» WHAT YOU HAVE TO DO: Give the number of lines in the following entries that contain the word "residues", with nothing added.

(Data records)
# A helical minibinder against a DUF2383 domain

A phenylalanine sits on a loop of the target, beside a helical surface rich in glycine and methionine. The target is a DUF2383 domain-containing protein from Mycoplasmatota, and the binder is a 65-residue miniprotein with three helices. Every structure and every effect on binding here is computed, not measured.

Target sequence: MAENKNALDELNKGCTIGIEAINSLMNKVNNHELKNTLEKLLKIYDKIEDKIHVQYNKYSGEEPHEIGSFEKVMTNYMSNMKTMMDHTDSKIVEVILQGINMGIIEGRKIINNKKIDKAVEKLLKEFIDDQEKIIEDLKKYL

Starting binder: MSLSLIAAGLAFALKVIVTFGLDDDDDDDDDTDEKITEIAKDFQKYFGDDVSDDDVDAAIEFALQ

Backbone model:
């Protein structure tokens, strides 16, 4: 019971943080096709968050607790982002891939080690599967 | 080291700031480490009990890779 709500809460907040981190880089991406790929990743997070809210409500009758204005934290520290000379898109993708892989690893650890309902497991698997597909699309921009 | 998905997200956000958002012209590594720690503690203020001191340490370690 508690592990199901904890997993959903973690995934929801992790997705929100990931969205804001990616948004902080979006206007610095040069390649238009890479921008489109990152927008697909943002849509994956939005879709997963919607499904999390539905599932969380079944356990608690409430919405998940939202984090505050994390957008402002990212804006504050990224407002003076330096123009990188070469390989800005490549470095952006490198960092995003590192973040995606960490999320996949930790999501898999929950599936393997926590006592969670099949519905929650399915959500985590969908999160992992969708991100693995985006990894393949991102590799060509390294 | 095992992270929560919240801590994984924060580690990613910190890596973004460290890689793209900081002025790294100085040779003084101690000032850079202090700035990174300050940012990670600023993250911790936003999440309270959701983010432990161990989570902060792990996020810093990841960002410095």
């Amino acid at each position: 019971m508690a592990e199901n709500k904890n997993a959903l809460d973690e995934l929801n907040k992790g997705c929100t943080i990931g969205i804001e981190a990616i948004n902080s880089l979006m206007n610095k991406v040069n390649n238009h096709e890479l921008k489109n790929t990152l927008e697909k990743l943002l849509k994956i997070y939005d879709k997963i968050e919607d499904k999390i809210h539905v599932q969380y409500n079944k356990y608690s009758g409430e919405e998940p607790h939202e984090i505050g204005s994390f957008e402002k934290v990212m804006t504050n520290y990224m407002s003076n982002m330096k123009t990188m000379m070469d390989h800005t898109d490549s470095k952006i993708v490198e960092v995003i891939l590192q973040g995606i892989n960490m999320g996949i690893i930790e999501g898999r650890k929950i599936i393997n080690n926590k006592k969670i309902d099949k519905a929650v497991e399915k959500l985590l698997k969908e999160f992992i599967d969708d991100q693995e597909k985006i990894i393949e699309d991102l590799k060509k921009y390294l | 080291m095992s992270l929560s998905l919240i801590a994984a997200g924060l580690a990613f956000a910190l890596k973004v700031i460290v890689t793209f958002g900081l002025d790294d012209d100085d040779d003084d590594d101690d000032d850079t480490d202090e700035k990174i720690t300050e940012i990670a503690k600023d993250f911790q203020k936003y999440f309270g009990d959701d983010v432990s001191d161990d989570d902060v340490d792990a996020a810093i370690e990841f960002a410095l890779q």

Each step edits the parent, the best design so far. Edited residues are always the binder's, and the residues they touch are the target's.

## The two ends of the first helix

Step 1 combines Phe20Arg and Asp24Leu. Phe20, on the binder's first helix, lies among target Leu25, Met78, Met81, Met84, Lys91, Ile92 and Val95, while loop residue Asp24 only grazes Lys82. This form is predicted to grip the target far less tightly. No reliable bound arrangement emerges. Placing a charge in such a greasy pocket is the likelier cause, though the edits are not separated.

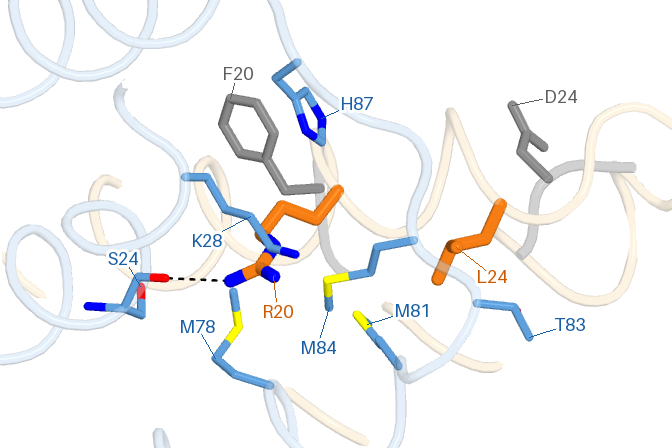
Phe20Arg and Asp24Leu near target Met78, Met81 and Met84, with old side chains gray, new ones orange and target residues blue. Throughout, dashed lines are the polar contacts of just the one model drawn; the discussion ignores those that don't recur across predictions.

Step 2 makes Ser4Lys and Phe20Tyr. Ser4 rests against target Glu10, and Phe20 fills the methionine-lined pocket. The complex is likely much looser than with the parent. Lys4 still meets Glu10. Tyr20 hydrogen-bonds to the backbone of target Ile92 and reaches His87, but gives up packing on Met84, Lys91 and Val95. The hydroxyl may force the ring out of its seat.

» ANSWER SECTION: 2